── Extracted data ──

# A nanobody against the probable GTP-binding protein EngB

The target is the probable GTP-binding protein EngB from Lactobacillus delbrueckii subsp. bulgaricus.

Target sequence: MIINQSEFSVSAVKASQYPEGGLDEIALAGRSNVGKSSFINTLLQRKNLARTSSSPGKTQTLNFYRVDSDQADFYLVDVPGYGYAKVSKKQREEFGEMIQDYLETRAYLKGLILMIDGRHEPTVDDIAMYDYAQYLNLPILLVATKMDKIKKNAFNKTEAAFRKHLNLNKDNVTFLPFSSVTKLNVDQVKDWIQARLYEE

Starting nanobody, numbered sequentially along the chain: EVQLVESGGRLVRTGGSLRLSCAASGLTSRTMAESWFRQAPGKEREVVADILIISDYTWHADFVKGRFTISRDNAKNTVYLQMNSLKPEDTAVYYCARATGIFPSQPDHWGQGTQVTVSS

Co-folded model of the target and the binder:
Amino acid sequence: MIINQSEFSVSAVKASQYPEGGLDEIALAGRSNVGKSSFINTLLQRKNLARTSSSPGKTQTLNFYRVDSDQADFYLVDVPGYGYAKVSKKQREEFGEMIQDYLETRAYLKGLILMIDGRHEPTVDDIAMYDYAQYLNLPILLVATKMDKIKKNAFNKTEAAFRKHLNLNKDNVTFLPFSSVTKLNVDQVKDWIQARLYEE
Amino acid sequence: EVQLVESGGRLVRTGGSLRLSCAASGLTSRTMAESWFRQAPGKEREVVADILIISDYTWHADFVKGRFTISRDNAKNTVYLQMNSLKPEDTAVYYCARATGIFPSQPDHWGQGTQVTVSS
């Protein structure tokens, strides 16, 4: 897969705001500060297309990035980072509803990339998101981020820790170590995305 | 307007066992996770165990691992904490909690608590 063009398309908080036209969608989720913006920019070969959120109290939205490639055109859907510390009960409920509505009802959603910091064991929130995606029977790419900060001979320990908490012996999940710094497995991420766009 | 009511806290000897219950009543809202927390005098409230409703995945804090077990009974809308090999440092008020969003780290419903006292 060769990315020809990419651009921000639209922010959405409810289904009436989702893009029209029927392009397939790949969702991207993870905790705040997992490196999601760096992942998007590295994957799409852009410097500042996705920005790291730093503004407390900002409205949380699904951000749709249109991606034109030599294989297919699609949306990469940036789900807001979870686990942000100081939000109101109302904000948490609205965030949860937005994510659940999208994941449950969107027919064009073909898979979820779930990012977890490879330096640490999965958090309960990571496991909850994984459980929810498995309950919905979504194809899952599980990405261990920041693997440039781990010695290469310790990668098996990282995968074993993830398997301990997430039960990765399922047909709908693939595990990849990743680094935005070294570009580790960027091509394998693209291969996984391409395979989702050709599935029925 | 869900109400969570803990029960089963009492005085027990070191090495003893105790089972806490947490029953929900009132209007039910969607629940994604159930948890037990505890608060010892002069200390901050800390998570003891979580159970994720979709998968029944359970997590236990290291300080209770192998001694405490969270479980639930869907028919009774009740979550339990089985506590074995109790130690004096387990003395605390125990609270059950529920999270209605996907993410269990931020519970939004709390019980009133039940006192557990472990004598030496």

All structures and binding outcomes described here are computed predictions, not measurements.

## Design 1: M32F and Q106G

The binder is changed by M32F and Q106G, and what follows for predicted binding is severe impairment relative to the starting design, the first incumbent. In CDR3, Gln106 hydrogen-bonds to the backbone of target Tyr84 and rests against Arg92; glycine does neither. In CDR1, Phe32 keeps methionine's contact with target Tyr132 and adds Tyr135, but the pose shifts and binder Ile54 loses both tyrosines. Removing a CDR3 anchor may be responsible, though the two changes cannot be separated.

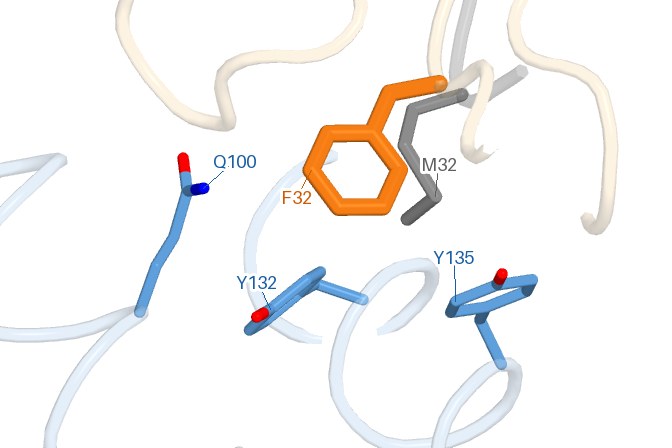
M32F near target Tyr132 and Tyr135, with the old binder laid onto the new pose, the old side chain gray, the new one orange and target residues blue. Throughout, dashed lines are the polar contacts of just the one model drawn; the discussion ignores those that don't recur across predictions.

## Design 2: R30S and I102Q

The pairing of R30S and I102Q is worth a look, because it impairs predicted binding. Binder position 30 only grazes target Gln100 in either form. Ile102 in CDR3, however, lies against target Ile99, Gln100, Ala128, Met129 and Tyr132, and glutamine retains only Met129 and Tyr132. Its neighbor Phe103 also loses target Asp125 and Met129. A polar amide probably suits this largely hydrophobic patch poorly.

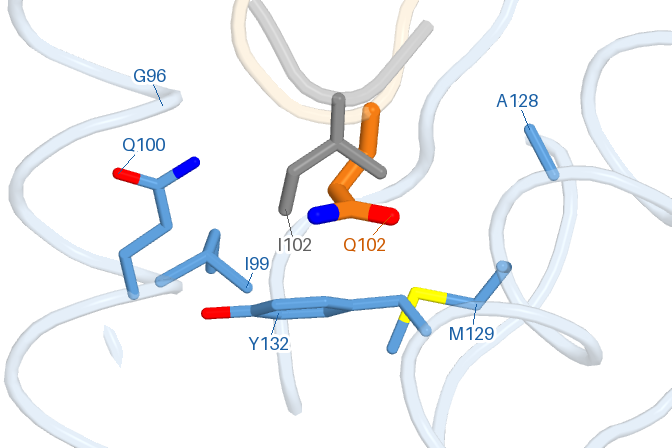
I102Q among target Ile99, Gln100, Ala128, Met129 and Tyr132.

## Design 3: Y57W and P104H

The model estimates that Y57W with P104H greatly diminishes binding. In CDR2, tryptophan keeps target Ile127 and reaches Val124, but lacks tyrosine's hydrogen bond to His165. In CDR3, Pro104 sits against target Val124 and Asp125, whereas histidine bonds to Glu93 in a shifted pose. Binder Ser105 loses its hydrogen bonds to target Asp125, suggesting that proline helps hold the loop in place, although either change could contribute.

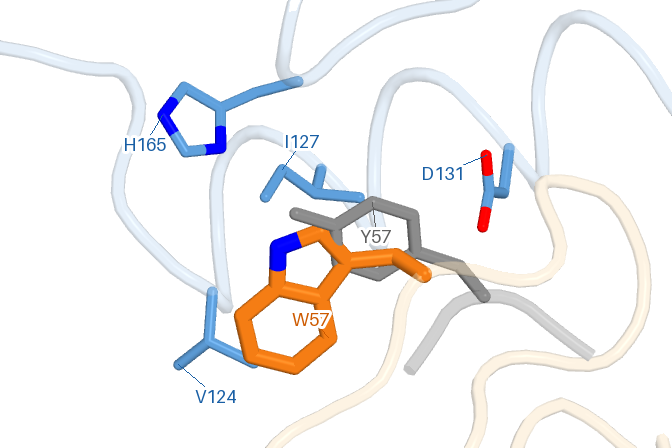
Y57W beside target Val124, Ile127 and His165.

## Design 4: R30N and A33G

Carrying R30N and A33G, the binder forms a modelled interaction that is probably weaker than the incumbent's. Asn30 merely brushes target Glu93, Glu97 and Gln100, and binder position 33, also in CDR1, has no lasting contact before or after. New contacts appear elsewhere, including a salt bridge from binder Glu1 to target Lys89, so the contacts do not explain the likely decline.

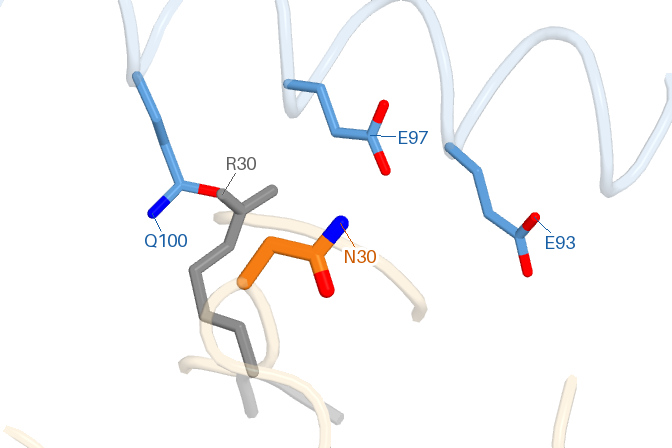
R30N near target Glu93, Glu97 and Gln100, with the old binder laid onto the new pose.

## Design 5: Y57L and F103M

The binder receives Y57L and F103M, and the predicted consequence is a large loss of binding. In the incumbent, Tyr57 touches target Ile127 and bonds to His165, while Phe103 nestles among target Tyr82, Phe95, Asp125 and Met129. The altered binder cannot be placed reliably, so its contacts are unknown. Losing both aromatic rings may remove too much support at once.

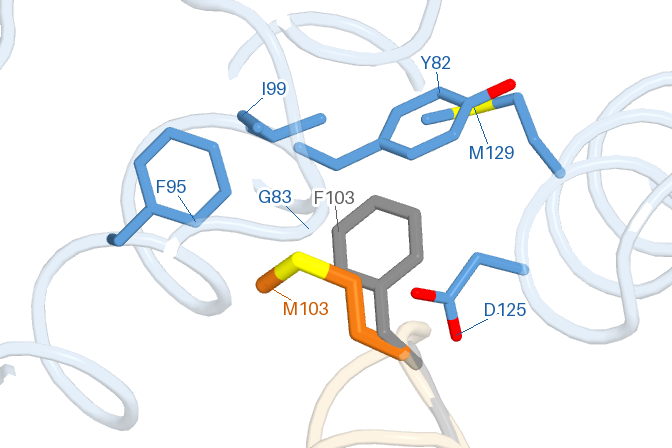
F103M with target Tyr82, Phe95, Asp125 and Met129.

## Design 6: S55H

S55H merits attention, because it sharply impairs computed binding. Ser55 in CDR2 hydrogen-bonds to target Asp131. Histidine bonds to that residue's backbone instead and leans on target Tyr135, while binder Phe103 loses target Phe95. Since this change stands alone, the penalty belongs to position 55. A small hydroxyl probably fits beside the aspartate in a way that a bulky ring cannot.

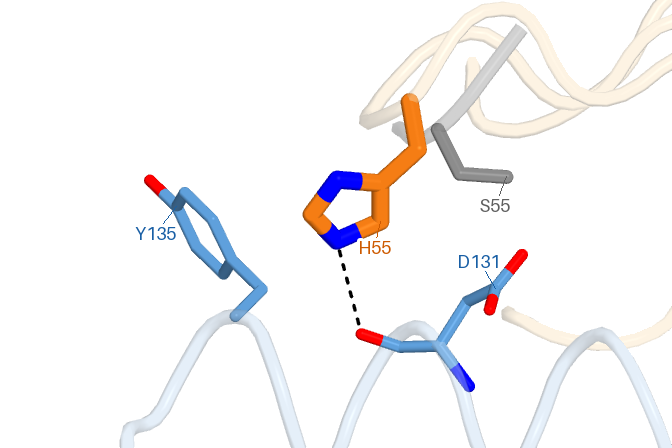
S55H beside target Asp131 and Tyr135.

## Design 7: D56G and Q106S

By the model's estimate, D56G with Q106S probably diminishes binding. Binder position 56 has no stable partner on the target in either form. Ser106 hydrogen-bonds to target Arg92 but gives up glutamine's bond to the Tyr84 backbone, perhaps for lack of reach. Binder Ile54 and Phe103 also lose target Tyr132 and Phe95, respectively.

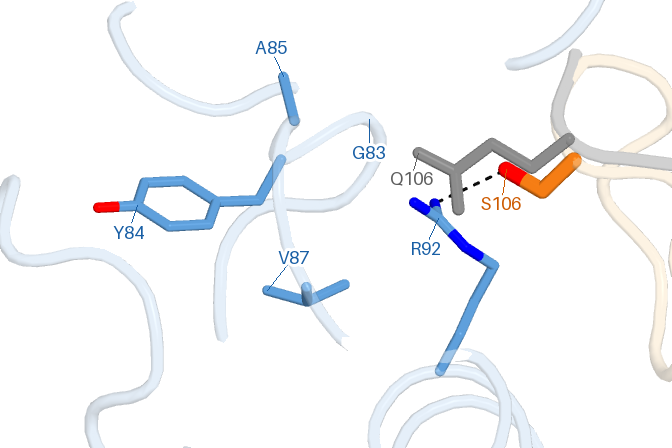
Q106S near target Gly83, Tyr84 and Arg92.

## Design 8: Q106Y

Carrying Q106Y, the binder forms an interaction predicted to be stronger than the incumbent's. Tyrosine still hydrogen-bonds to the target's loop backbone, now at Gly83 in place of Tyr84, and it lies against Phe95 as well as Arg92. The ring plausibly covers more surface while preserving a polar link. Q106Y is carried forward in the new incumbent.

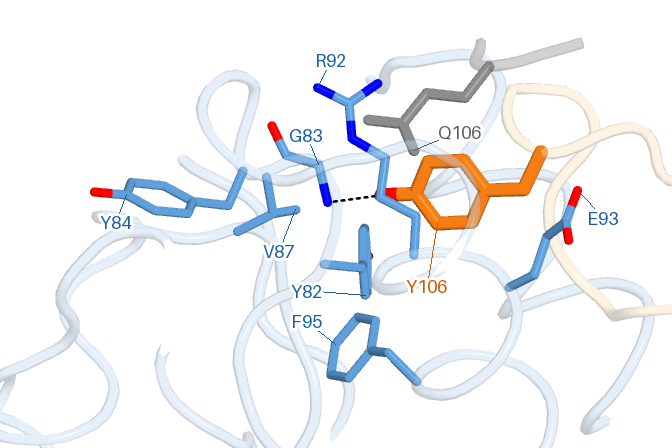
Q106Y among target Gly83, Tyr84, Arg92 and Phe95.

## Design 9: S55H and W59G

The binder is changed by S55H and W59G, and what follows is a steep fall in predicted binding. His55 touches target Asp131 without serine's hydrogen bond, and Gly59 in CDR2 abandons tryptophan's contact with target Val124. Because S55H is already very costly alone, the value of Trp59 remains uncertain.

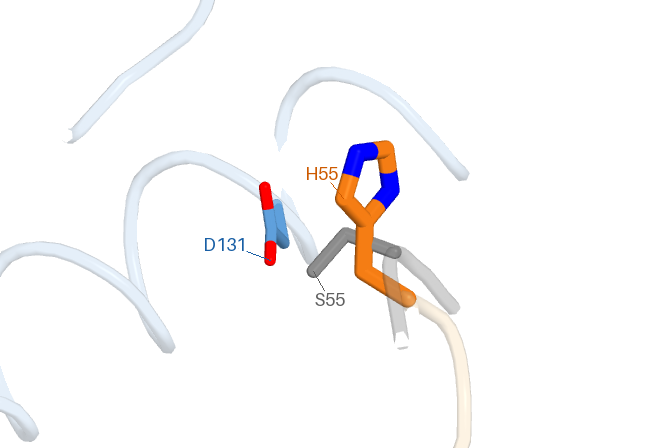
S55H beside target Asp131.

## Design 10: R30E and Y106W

───

# [Description of the task]
Return every line of the records in which the word "probable" is found.

# [Solution to the exercise]
# A nanobody against the probable GTP-binding protein EngB
The target is the probable GTP-binding protein EngB from Lactobacillus delbrueckii subsp. bulgaricus.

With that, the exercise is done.